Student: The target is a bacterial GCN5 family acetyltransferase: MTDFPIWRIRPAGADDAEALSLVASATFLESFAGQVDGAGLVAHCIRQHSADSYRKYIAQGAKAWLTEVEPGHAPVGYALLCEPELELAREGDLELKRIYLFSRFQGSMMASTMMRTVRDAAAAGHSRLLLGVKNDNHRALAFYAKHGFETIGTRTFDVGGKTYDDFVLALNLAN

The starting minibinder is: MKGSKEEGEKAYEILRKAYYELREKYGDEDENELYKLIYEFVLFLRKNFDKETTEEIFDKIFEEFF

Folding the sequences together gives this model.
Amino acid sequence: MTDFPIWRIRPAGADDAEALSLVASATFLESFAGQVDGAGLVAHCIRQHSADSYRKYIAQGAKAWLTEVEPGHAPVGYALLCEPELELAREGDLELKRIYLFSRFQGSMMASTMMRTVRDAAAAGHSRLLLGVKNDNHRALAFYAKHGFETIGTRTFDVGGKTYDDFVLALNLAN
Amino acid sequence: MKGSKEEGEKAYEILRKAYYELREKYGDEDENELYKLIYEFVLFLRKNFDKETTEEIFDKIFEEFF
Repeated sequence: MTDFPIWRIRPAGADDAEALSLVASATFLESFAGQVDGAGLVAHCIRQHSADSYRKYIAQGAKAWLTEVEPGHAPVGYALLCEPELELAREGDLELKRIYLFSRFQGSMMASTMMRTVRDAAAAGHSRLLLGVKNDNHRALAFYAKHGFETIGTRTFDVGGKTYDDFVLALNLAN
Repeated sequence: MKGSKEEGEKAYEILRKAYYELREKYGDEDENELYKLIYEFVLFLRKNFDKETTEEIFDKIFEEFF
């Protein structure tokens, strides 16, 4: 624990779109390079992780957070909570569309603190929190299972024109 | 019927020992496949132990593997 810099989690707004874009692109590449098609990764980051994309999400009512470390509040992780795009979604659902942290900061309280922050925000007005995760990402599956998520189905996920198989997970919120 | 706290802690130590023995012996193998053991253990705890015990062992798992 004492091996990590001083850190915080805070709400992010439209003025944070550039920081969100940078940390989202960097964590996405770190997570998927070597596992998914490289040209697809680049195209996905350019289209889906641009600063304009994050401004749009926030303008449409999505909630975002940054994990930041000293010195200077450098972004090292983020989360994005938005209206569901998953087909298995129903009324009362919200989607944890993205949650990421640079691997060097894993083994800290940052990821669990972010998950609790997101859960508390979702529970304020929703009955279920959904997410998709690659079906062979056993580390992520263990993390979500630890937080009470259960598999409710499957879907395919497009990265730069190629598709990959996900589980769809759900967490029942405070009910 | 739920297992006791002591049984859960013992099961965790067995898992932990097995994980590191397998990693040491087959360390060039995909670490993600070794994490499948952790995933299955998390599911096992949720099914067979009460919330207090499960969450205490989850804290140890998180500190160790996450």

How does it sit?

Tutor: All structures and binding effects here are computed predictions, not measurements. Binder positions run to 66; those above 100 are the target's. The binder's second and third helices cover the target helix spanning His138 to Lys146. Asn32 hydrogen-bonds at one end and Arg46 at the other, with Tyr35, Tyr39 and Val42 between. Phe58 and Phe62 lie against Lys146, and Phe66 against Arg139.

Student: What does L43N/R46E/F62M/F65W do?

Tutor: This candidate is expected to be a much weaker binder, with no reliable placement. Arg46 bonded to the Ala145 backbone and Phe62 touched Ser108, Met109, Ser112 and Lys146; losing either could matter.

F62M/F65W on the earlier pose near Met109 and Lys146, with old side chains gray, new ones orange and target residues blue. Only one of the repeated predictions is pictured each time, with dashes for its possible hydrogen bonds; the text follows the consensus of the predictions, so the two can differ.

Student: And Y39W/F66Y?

....................

## ACTIVITY
Starting at the line with "F62M/F65W on the", copy every line down to the last one above, exactly as written and with nothing else.

## YOUR RESPONSE
F62M/F65W on the earlier pose near Met109 and Lys146, with old side chains gray, new ones orange and target residues blue. Only one of the repeated predictions is pictured each time, with dashes for its possible hydrogen bonds; the text follows the consensus of the predictions, so the two can differ.

Student: And Y39W/F66Y?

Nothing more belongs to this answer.